Temas del día:

Hora de la verdad: dictan fallo por una fatal represión

Se conoce fallo en juicio a dos efectivos. En 2005, a la salida de un clásico, un hincha de Talleres murió y otros tres fueron heridos con postas de plomo.

04 de noviembre de 2013 a las 12:01 a. m.
Hora de la verdad: dictan fallo por una fatal represión
Hora de la verdad: dictan fallo por una fatal represión (Raimundo Viñuelas/Archivo).

De no mediar ninguna sorpresa de último momento, hoy, finalmente, la Cámara 1ª del Crimen de Córdoba dictaría sentencia en el juicio que se sigue contra dos efectivos de la Policía de Córdoba en el marco de una fatal represión ocurrida en 2005 a la salida de un superclásico entre Belgrano y Talleres, en el Estadio Kempes de la ciudad de Córdoba, y que terminó con un hincha muerto y otros tres heridos. Las víctimas fueron alcanzadas por perdigones de plomo disparados desde una escopeta policial. El fallecido fue Jorge Martín Castro, un hincha de Talleres que tenía 19 años.

El principal acusado es el cabo Gabriel Alejandro Vivas (40), para quien el fiscal Marcelo Novillo solicitó una pena de 4 años y seis meses de prisión efectiva por el delito de homicidio culposo doblemente agravado y lesiones culposas, por el uso de arma de fuego y porque el disparo ocurrió en el marco de un espectáculo deportivo.

El restante imputado es el comisario mayor (retirado) Juan Carlos Brito (54), para quien el fiscal requirió una condena de 3 años y medio de prisión por vejaciones agravadas y mal desempeño de la función pública.

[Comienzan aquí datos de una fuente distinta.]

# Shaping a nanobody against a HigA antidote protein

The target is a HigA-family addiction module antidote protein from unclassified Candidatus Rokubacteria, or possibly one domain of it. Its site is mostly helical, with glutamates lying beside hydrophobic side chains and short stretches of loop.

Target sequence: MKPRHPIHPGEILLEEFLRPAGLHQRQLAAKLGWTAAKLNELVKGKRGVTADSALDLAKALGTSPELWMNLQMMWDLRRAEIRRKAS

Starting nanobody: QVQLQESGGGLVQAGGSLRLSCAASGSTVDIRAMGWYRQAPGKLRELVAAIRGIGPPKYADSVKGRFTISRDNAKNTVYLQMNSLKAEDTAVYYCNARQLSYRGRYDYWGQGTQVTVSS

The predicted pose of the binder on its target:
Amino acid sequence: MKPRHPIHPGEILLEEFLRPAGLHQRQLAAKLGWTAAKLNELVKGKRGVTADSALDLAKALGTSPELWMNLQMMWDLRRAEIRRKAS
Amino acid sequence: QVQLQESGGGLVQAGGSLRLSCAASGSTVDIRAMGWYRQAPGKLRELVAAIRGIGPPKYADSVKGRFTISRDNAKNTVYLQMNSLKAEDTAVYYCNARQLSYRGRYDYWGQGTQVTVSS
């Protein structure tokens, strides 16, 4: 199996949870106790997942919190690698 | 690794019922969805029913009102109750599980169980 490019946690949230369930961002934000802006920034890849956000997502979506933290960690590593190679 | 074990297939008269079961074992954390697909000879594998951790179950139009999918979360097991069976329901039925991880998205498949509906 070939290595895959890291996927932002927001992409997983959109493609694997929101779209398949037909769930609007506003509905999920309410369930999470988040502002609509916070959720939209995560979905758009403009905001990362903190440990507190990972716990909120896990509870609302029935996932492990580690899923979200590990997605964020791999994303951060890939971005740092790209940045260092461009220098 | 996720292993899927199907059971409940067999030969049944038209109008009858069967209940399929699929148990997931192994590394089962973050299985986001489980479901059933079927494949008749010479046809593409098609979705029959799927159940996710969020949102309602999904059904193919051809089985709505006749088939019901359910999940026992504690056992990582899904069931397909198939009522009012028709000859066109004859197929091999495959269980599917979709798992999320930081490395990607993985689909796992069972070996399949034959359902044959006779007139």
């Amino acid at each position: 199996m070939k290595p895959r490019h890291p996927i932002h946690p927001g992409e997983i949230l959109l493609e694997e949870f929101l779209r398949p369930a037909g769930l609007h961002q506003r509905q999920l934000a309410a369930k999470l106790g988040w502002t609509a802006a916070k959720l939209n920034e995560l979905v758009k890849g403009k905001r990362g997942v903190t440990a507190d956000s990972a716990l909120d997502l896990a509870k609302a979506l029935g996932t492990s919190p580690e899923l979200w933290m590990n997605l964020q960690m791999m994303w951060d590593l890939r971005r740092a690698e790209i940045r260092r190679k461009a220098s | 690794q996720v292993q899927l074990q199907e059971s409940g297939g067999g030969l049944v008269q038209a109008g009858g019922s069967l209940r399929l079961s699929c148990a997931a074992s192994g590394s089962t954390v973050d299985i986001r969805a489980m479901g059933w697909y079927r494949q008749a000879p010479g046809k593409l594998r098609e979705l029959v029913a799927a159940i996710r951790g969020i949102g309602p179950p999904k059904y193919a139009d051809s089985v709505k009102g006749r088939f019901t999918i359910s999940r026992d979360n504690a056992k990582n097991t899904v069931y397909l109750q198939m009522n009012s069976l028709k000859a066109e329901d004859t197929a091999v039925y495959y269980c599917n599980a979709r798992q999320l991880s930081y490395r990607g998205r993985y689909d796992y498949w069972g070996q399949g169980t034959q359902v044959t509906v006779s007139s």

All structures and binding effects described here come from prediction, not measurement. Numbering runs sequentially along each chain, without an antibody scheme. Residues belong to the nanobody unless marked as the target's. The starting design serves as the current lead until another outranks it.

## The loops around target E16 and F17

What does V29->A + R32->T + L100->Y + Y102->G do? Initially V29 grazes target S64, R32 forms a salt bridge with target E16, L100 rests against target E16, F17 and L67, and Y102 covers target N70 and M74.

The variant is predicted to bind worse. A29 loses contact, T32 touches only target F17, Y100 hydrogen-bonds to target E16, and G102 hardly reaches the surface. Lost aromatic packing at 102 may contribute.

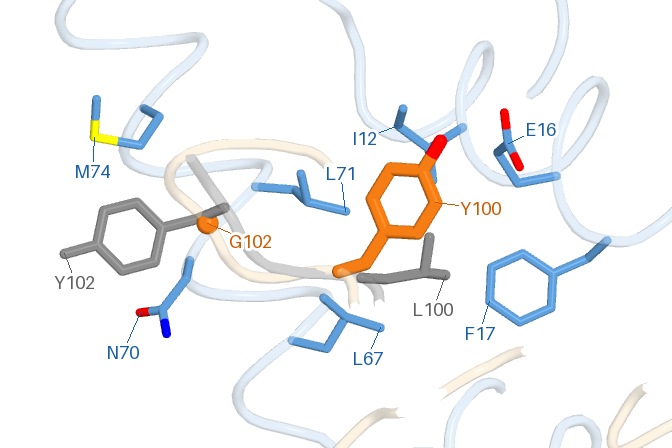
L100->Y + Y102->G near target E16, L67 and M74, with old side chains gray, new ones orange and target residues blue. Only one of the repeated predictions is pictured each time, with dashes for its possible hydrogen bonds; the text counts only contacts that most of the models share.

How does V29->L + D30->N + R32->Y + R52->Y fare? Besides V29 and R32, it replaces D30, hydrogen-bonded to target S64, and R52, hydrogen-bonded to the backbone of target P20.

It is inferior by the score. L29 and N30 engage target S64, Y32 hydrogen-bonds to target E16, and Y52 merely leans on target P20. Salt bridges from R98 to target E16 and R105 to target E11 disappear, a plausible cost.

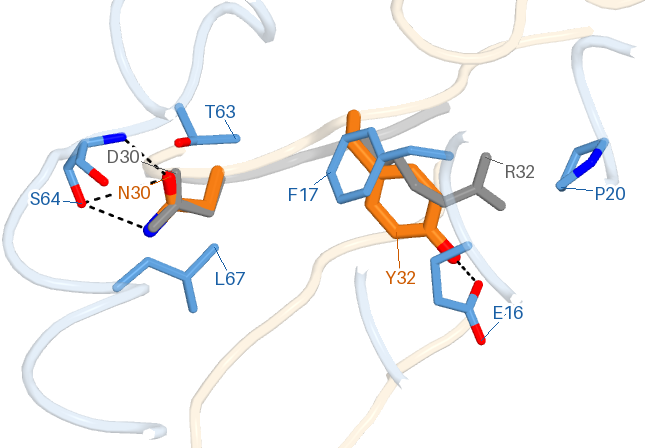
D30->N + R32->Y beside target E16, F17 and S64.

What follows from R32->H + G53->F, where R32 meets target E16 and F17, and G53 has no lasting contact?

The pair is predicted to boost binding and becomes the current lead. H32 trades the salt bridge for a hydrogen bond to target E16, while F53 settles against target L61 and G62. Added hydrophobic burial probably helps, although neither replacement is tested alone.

Ambos están libres.

Plomo contra la gente

El drama se desencadenó en la tarde del 16 de abril de 2005, cuando el partido ya había terminado y las parcialidades de ambos equipos de retiraban del ex Estadio Córdoba.

En esas circunstancias, se produjo una pelea entre hinchas de Belgrano y Talleres. La Policía reprimió, lo que dio lugar a un cruce con hinchas de la “T”, cerca del río Suquía.

Los uniformados tenían órdenes de reprimir con escopetas cargadas con cartuchos con balas de goma. Sin embargo, al menos un efectivo tiró con un cartucho que tenía perdigones de plomo. Algunos plomos dieron en el cuerpo de Jorge Castro, quien observaba los incidentes y murió al poco rato.

Según la causa, quien tiró fue el cabo Vivas. También se lo acusa de haber herido a los hinchas Sergio Kowalewsky, Marcelo Castillo y a su hijo Lucas.

En medio de la represión, según el expediente, el comisario Brito le habría pegado con una escopeta a Castillo padre y, en vez de ayudarlo, lo insultó y lo dejó librado a su suerte, marchándose en un patrullero.

La familia del joven Castro, a través del abogado Daniel Quinteros, reclamó una pena de 8 años y 3 meses de cárcel para Vivas; mientras que el abogado Miguel Ortiz Pellegrini –representante de Castillo– solicitó 5 años y tres meses de prisión para Brito.

Los acusados se declararon inocentes. Sus defensores pidieron las absoluciones, tras desestimar las acusaciones y, básicamente, poner en duda que sus clientes fueran quienes cometieron los delitos atribuidos.

El juicio se sustancia en la Cámara 1ª del Crimen de Córdoba. El fallo se conocería a la mañana.  Demandas civiles

En el proceso oral y público, la familia de Jorge Castro reclamó una indemnización de 1.396.000 pesos, mientras que el sobreviviente Marcelo Castillo exigió al policía Brito una suma cercana al medio millón de pesos.

En caso de condenas, las indemnizaciones deben ser abonadas de forma solidaria entre los acusados y el Estado provincial.